_YOUR GOAL_
Every entry must be output exactly as it is written.

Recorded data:

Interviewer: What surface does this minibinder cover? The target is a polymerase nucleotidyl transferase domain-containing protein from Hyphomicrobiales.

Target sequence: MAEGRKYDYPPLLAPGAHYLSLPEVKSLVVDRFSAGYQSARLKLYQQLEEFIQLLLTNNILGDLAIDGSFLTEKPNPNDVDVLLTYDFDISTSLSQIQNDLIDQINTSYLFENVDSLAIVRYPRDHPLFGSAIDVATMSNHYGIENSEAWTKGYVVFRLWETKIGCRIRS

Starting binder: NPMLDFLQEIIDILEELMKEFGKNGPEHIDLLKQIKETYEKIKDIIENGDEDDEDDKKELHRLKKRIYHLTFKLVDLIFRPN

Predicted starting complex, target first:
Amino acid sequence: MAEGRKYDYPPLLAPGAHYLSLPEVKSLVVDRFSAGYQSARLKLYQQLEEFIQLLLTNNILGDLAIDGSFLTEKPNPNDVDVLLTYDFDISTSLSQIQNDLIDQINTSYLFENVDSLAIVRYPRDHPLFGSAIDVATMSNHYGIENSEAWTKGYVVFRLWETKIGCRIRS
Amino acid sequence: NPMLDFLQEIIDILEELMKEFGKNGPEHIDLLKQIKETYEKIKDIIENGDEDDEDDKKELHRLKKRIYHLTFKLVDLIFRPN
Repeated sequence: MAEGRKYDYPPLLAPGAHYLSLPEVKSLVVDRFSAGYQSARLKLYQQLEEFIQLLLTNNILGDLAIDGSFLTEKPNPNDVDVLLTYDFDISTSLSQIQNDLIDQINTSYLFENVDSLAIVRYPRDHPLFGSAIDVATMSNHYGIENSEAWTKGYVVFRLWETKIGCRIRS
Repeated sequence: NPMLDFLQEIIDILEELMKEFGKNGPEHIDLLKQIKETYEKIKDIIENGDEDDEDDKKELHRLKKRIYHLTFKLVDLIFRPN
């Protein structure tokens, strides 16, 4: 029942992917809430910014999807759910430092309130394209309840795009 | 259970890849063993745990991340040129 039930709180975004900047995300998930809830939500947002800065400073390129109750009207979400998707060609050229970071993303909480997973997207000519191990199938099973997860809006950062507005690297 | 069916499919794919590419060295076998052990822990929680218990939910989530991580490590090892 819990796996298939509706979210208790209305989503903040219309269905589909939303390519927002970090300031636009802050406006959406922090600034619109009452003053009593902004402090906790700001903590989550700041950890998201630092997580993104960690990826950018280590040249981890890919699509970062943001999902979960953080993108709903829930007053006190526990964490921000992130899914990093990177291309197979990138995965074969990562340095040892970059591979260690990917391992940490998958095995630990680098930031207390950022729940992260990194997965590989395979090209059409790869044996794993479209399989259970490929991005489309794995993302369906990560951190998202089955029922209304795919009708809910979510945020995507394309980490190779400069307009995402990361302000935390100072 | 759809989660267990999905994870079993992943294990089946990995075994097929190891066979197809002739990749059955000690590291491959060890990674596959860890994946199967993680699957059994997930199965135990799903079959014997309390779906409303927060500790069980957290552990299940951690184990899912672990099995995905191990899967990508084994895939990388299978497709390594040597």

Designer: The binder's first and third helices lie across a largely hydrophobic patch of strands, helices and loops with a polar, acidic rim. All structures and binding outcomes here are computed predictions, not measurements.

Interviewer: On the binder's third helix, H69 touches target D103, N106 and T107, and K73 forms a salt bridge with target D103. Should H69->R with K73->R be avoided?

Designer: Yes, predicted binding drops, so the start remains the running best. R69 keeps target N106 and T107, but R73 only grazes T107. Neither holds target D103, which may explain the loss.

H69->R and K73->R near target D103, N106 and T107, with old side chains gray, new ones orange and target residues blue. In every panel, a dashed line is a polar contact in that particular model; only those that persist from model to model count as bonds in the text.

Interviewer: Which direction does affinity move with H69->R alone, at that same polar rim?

_EXPECTED ANSWER_
Interviewer: What surface does this minibinder cover? The target is a polymerase nucleotidyl transferase domain-containing protein from Hyphomicrobiales.

Target sequence: MAEGRKYDYPPLLAPGAHYLSLPEVKSLVVDRFSAGYQSARLKLYQQLEEFIQLLLTNNILGDLAIDGSFLTEKPNPNDVDVLLTYDFDISTSLSQIQNDLIDQINTSYLFENVDSLAIVRYPRDHPLFGSAIDVATMSNHYGIENSEAWTKGYVVFRLWETKIGCRIRS

Starting binder: NPMLDFLQEIIDILEELMKEFGKNGPEHIDLLKQIKETYEKIKDIIENGDEDDEDDKKELHRLKKRIYHLTFKLVDLIFRPN

Predicted starting complex, target first:
Amino acid sequence: MAEGRKYDYPPLLAPGAHYLSLPEVKSLVVDRFSAGYQSARLKLYQQLEEFIQLLLTNNILGDLAIDGSFLTEKPNPNDVDVLLTYDFDISTSLSQIQNDLIDQINTSYLFENVDSLAIVRYPRDHPLFGSAIDVATMSNHYGIENSEAWTKGYVVFRLWETKIGCRIRS
Amino acid sequence: NPMLDFLQEIIDILEELMKEFGKNGPEHIDLLKQIKETYEKIKDIIENGDEDDEDDKKELHRLKKRIYHLTFKLVDLIFRPN
Repeated sequence: MAEGRKYDYPPLLAPGAHYLSLPEVKSLVVDRFSAGYQSARLKLYQQLEEFIQLLLTNNILGDLAIDGSFLTEKPNPNDVDVLLTYDFDISTSLSQIQNDLIDQINTSYLFENVDSLAIVRYPRDHPLFGSAIDVATMSNHYGIENSEAWTKGYVVFRLWETKIGCRIRS
Repeated sequence: NPMLDFLQEIIDILEELMKEFGKNGPEHIDLLKQIKETYEKIKDIIENGDEDDEDDKKELHRLKKRIYHLTFKLVDLIFRPN
């Protein structure tokens, strides 16, 4: 029942992917809430910014999807759910430092309130394209309840795009 | 259970890849063993745990991340040129 039930709180975004900047995300998930809830939500947002800065400073390129109750009207979400998707060609050229970071993303909480997973997207000519191990199938099973997860809006950062507005690297 | 069916499919794919590419060295076998052990822990929680218990939910989530991580490590090892 819990796996298939509706979210208790209305989503903040219309269905589909939303390519927002970090300031636009802050406006959406922090600034619109009452003053009593902004402090906790700001903590989550700041950890998201630092997580993104960690990826950018280590040249981890890919699509970062943001999902979960953080993108709903829930007053006190526990964490921000992130899914990093990177291309197979990138995965074969990562340095040892970059591979260690990917391992940490998958095995630990680098930031207390950022729940992260990194997965590989395979090209059409790869044996794993479209399989259970490929991005489309794995993302369906990560951190998202089955029922209304795919009708809910979510945020995507394309980490190779400069307009995402990361302000935390100072 | 759809989660267990999905994870079993992943294990089946990995075994097929190891066979197809002739990749059955000690590291491959060890990674596959860890994946199967993680699957059994997930199965135990799903079959014997309390779906409303927060500790069980957290552990299940951690184990899912672990099995995905191990899967990508084994895939990388299978497709390594040597």

Designer: The binder's first and third helices lie across a largely hydrophobic patch of strands, helices and loops with a polar, acidic rim. All structures and binding outcomes here are computed predictions, not measurements.

Interviewer: On the binder's third helix, H69 touches target D103, N106 and T107, and K73 forms a salt bridge with target D103. Should H69->R with K73->R be avoided?

Designer: Yes, predicted binding drops, so the start remains the running best. R69 keeps target N106 and T107, but R73 only grazes T107. Neither holds target D103, which may explain the loss.

H69->R and K73->R near target D103, N106 and T107, with old side chains gray, new ones orange and target residues blue. In every panel, a dashed line is a polar contact in that particular model; only those that persist from model to model count as bonds in the text.

Interviewer: Which direction does affinity move with H69->R alone, at that same polar rim?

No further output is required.